→ Work item:
Your copy should start at the line with "N replaces S" and end at the line with "L to V at position 97 is" in the data below. Transcribe only those lines, exactly, pictures excluded.
(Beginning of Raw data)
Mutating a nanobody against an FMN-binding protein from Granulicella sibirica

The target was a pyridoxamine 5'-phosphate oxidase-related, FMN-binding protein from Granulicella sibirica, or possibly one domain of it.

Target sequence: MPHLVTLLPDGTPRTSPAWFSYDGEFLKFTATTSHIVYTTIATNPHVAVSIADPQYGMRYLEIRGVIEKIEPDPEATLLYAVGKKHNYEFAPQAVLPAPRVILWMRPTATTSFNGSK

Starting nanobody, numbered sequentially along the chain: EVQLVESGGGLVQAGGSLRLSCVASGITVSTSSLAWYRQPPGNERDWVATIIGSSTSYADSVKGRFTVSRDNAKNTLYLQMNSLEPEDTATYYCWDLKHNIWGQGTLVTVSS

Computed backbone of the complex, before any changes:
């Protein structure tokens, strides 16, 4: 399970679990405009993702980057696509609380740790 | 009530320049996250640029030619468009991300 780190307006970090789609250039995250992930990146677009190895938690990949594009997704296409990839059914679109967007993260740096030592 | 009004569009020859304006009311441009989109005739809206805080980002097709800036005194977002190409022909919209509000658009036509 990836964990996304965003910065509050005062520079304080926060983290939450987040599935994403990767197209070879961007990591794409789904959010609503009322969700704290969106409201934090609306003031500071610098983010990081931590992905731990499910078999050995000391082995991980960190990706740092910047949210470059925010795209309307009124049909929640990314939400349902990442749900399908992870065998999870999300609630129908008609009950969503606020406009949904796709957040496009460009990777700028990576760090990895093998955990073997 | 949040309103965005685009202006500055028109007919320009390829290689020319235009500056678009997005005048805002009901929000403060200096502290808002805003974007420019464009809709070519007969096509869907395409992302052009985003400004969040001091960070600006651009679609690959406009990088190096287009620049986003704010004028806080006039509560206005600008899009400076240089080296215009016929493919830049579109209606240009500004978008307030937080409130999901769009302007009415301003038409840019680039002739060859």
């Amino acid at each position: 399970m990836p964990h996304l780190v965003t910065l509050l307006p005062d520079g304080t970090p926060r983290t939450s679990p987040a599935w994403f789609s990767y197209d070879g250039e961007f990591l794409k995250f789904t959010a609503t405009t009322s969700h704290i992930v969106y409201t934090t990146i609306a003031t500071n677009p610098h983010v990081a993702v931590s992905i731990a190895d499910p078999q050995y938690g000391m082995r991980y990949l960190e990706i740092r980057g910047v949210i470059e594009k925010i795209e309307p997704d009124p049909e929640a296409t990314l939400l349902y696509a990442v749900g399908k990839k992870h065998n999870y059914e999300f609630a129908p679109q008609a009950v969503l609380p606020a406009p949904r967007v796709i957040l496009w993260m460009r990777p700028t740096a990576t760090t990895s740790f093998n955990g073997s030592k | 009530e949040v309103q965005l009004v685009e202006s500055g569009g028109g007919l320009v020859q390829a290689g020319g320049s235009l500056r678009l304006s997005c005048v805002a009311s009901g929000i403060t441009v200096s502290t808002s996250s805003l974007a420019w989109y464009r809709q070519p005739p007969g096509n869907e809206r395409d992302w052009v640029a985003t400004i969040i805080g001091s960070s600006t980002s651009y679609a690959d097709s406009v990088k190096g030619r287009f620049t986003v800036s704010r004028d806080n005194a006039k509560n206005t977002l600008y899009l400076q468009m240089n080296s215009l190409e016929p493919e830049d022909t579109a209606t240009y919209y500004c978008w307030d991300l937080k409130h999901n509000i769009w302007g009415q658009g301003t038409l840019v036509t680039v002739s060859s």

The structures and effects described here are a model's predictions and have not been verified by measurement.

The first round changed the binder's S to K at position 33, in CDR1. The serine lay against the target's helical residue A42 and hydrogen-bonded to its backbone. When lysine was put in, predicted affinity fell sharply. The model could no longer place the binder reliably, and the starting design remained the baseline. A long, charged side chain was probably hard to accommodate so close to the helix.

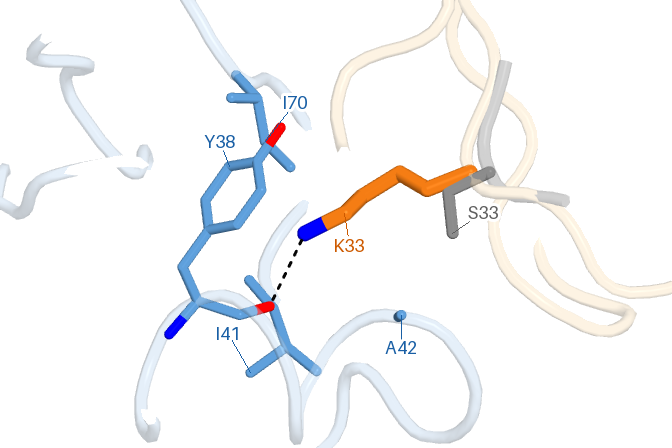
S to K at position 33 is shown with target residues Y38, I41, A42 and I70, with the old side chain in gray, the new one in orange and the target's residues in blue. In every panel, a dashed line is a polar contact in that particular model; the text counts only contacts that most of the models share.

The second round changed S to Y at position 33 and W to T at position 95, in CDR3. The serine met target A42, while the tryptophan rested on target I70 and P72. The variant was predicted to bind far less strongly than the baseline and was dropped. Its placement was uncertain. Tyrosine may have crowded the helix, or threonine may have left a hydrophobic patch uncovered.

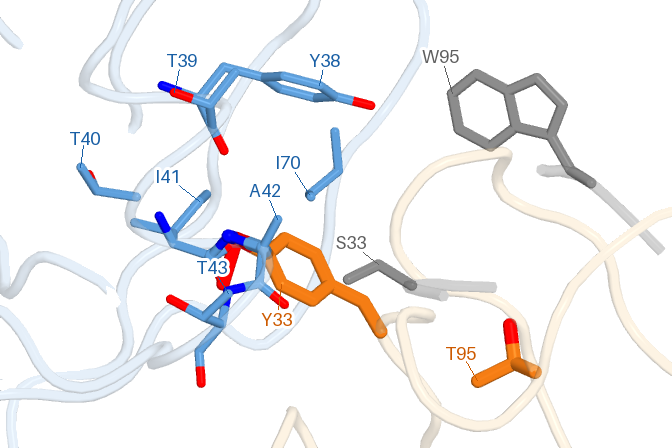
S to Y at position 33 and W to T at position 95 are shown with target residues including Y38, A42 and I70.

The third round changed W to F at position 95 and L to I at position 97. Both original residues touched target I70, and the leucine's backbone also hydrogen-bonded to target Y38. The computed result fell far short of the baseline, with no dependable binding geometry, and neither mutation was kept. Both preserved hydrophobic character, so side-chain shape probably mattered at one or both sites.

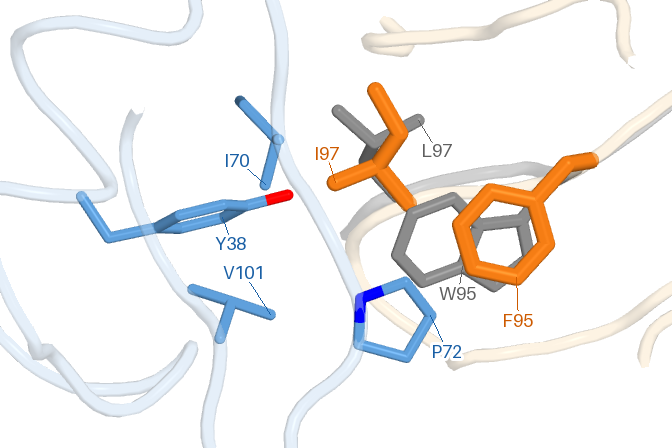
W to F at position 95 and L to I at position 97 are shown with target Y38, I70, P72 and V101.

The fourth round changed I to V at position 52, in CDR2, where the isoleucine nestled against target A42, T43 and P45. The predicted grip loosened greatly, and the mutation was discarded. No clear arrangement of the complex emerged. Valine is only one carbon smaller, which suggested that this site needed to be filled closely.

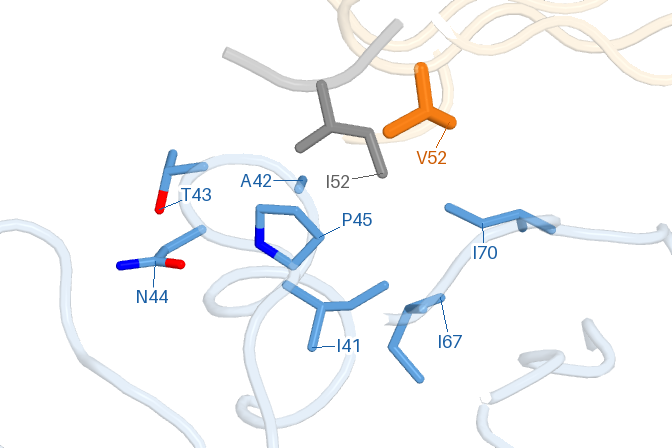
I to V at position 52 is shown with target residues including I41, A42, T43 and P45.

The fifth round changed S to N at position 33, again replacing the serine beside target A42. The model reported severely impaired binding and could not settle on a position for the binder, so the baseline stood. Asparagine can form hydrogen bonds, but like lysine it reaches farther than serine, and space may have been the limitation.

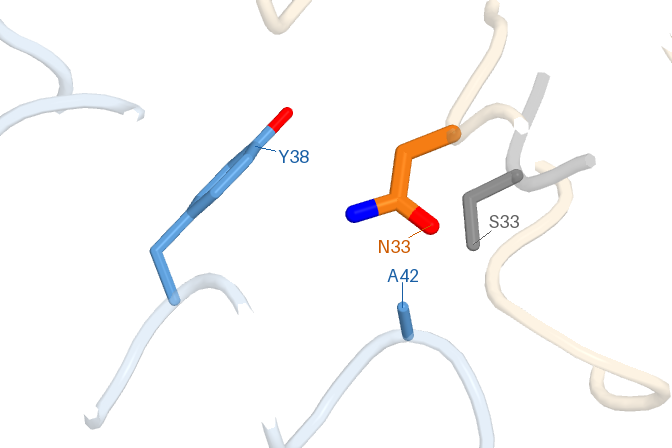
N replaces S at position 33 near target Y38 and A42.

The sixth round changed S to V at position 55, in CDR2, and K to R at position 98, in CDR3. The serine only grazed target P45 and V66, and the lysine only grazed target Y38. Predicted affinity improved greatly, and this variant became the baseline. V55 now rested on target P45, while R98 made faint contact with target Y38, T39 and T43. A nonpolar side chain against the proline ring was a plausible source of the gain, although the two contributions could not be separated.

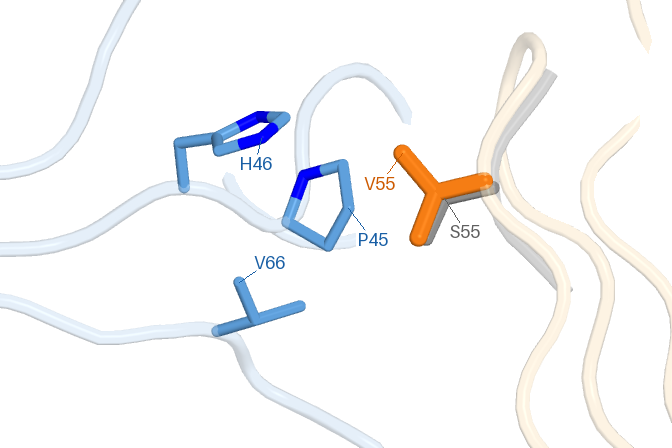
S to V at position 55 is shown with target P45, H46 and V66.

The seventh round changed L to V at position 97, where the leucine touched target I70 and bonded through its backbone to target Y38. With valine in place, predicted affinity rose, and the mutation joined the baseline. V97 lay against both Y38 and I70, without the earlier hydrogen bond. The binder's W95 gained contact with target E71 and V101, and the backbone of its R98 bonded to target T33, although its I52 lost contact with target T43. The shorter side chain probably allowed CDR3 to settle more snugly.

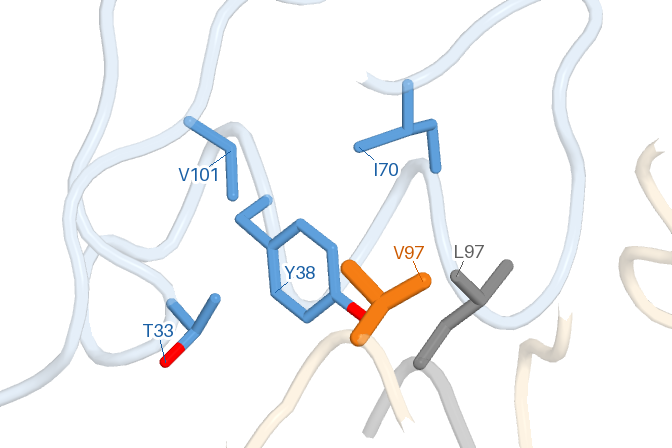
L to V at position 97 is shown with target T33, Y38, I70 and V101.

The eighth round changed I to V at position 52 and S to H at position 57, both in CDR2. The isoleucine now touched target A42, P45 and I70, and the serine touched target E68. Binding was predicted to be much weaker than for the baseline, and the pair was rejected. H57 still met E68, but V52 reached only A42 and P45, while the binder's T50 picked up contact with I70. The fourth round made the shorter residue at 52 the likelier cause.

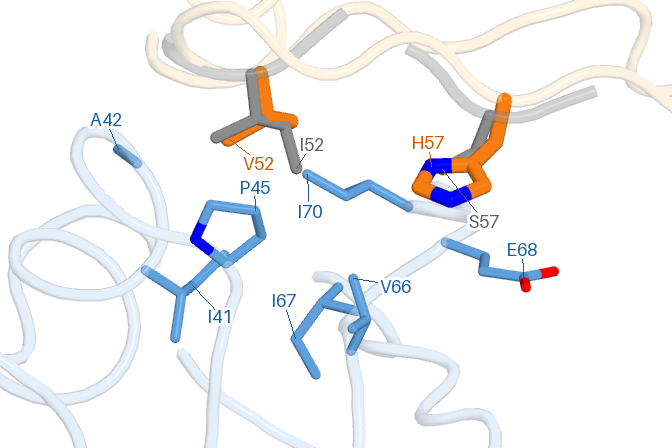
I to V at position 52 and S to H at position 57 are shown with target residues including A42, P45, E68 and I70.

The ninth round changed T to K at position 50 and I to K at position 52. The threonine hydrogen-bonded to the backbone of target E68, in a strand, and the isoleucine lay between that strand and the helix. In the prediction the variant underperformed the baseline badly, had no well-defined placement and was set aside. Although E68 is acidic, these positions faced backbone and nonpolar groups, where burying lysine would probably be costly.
(End of Raw data)
→ Output of the task:
N replaces S at position 33 near target Y38 and A42.

The sixth round changed S to V at position 55, in CDR2, and K to R at position 98, in CDR3. The serine only grazed target P45 and V66, and the lysine only grazed target Y38. Predicted affinity improved greatly, and this variant became the baseline. V55 now rested on target P45, while R98 made faint contact with target Y38, T39 and T43. A nonpolar side chain against the proline ring was a plausible source of the gain, although the two contributions could not be separated.

S to V at position 55 is shown with target P45, H46 and V66.

The seventh round changed L to V at position 97, where the leucine touched target I70 and bonded through its backbone to target Y38. With valine in place, predicted affinity rose, and the mutation joined the baseline. V97 lay against both Y38 and I70, without the earlier hydrogen bond. The binder's W95 gained contact with target E71 and V101, and the backbone of its R98 bonded to target T33, although its I52 lost contact with target T43. The shorter side chain probably allowed CDR3 to settle more snugly.

L to V at position 97 is shown with target T33, Y38, I70 and V101.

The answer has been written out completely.